Толя в те дни завершал книгу о БЛОКЕ, которая позднее вышла в Штатах. Готовил лекции, которые надеялся читать студентам Университета, если предоставят такую возможность. Ему обещали дать такое место в Еврейском Университете Иерусалима. Обещали и ему, и тем, кто за него хлопотал. Обещали, но... не дали. Анатолий Якобсон был настолько талантливее, ярче казенных профессоров-русистов, порой с трудом говоривших по-русски, что его, попросту говоря, боялись.

В те дни я думал, что такой страх перед новичками особенность Израиля, где местечковый люд страшится конкуренции столичных ученых и преподавателей. Ничего подобного! Я встретился с тем же самым и в Новом Свете, когда преподавал в Университетах Торонто и Вашингтона. Впервые, кстати, услышал это слово в Вашингтоне, от декана славянского факультета, который «рекомендовал» меня, как профессора русской литературы, в далекий Университет. Завершив при мне весьма положительную характеристику вполголоса и прикрыв рот рукой. - Но, имейте в виду, он ОВЕРКВОЛИФАЙТ... Оверкволифайт значило, что человек знает больше чем им, профессорам-русистам необходимо.

Анатолий Якобсон приезжал к нам и ночью и днем, Полина его кормила, строго следя за тем, чтобы я не наливал ему водки. Водка, после больницы, говорили, для него смертельна. К сожалению, Толя иногда появлялся и «под мухой». Он подружился с профессором математики Володей Гершовичем, бывшим российским диссидентом, лихим парнем, не боявшимся ни бога, ни черта, который, как и Толя Якобсон, клял местную бюрократию последними словами. Володя Гершович любил Анатолия и угощал своего друга, как принято на Святой Руси...

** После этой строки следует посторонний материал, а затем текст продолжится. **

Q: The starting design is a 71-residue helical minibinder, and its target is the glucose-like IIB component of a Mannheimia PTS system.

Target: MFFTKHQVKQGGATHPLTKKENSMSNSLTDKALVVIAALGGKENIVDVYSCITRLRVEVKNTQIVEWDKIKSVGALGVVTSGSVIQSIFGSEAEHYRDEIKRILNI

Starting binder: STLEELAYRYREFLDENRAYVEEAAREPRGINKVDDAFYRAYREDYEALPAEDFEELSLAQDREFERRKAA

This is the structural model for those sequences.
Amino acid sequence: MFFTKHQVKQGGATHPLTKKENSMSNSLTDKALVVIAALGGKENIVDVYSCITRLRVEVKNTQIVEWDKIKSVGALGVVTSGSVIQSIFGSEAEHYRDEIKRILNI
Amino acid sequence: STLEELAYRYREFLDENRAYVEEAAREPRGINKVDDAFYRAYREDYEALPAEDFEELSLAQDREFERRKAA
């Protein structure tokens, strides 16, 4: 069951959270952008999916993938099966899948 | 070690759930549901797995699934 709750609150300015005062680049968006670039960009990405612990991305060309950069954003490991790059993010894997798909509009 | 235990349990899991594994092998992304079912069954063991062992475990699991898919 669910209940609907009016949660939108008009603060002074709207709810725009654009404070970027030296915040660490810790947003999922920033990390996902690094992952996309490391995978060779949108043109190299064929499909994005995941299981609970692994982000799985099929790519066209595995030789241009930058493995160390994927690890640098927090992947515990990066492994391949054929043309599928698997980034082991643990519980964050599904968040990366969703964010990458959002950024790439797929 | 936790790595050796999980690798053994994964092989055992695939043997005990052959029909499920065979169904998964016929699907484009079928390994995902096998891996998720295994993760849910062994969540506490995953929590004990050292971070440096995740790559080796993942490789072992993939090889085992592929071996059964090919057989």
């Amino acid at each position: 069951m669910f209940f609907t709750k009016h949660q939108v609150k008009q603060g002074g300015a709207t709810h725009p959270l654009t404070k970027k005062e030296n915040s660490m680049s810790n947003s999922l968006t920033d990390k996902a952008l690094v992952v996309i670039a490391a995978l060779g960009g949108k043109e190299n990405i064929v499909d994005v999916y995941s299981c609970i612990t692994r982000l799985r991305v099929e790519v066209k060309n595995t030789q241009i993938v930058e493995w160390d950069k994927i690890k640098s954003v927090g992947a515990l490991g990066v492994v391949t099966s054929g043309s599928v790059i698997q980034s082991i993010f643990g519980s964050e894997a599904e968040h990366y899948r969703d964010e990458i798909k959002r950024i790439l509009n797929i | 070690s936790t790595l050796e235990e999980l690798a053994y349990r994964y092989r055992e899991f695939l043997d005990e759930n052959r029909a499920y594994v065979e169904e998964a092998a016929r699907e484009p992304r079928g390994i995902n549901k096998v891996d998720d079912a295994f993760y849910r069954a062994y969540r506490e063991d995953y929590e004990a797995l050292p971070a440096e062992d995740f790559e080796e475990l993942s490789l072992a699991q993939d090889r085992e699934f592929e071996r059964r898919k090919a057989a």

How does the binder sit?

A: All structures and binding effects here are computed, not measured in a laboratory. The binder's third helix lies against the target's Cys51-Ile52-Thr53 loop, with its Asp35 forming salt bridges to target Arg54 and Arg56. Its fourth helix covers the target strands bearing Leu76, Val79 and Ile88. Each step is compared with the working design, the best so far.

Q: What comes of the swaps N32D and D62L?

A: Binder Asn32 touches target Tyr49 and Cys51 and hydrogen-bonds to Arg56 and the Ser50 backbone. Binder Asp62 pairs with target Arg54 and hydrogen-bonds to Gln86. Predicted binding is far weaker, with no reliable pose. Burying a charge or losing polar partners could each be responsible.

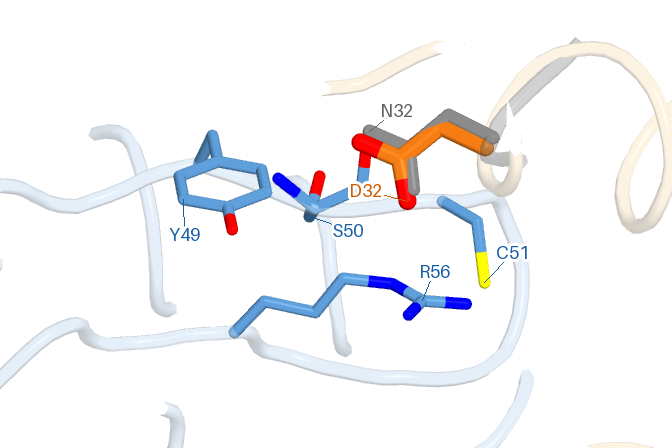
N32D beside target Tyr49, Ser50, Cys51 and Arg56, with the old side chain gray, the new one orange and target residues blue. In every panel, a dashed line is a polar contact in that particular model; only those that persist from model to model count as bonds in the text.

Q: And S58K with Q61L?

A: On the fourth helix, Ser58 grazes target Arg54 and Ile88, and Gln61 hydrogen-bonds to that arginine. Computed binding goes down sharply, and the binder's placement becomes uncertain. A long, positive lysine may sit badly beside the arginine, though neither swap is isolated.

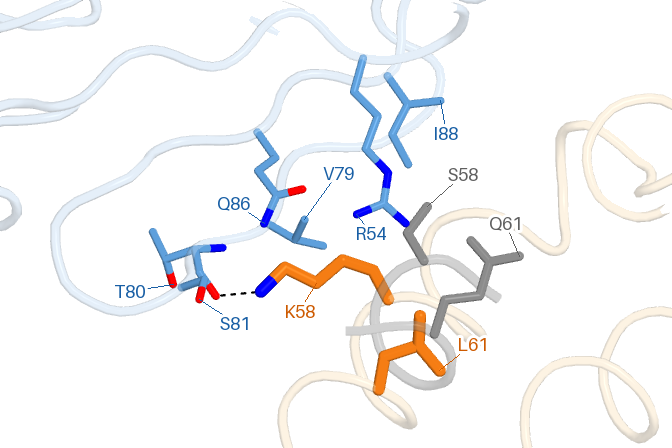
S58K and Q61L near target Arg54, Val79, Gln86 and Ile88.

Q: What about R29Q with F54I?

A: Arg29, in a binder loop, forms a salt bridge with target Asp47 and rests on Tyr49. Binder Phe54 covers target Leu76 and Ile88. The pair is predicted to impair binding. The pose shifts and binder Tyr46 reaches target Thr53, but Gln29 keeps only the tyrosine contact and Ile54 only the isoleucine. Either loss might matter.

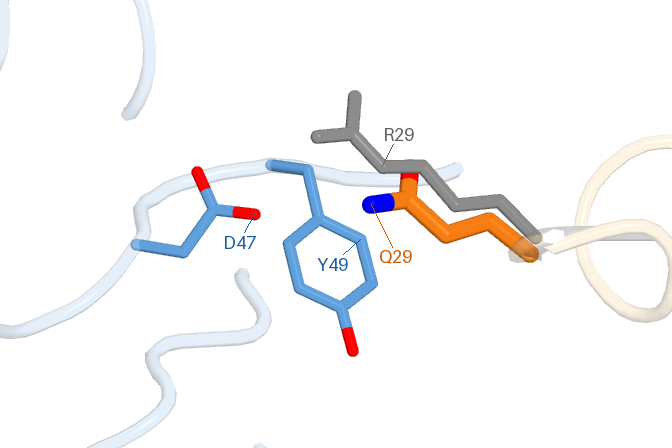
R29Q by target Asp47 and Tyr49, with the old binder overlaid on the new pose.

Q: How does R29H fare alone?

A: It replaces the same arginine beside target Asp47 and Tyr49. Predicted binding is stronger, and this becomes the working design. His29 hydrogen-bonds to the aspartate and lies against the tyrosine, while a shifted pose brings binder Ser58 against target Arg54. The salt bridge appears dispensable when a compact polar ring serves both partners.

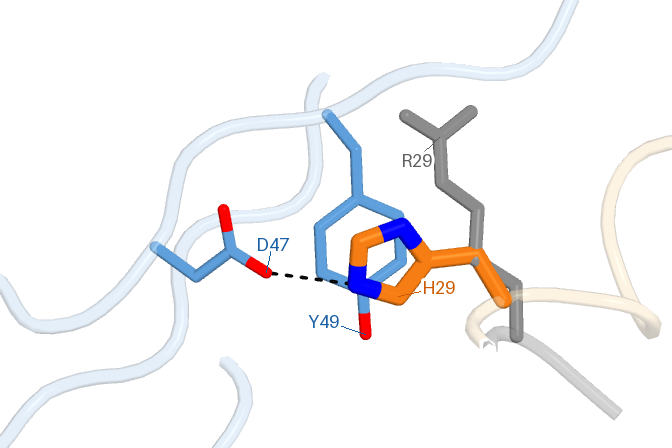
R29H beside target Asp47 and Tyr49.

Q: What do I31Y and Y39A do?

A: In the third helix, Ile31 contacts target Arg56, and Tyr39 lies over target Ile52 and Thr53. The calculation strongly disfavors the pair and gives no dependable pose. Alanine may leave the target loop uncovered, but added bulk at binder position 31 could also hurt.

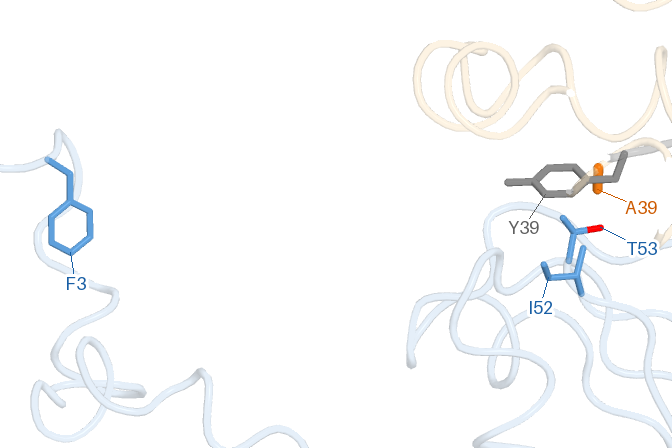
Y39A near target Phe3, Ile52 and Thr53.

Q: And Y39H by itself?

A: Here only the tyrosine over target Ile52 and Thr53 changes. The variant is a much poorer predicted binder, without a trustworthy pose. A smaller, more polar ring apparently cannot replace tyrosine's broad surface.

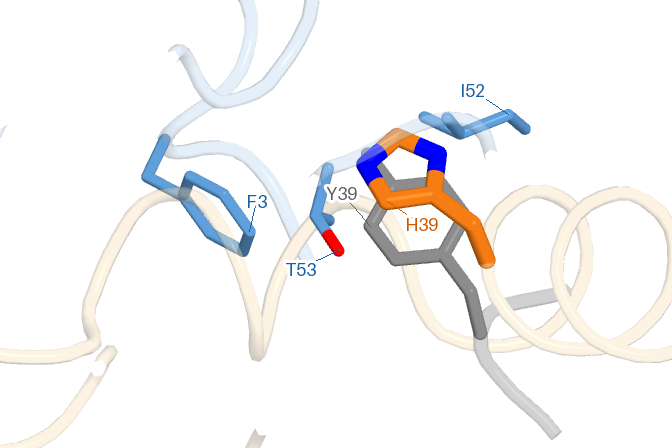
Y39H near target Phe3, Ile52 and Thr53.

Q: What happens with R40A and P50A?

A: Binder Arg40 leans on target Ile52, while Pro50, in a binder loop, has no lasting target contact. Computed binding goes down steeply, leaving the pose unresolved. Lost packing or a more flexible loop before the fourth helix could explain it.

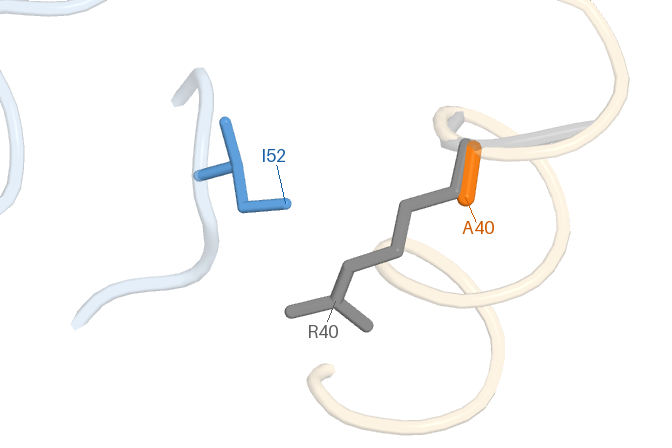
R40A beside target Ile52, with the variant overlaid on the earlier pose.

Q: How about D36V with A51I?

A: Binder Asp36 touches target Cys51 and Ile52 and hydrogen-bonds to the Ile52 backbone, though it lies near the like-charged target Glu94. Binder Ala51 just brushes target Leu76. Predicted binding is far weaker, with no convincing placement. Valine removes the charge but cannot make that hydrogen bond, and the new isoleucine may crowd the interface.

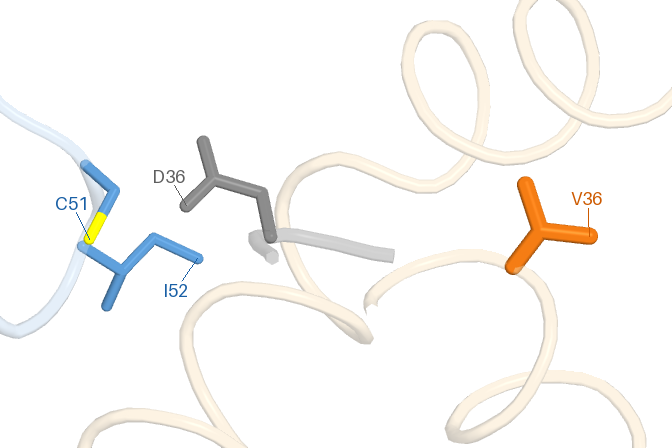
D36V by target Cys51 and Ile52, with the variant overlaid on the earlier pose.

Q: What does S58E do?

Вскоре мы уезжали в Торонто, куда меня вызвали профессорствовать в Университете, напоследок мы снова отправились в иерусалимский лес, где услышал от Толи слова, полные боли и отчаяния: - Лучше бы я там сел в тюрьму, чем приехал сюда!..

Самых лучших, самых талантливых своих сограждан изгоняла или гноила в тюрьмах советская Россия. Уничтожала во все годы своего преступного существования. Анатолий Якобсон не стал исключением. Он был слишком талантливым и независимым и для России, и для Святой Земли. И, боюсь, для Америки тоже. Может быть, в Гарварде он не был бы ОВЕРКВОЛИФАЙТ. Да и то сомневаюсь...

Мы уже не жили на Святой Земле, когда Анатолий Якобсон, любимый учениками, рассеянными теперь по всей земле, глубокий и яркий знаток и исследователь поэзии ХХ века, без преувеличения, литературовед гениальный, покончил с собой. Вернувшись через год, во время каникул, в Израиль, попросил отвести меня на могилу Анатолия. Пришли на Масличную гору. Долго стояли в тоске и молчании.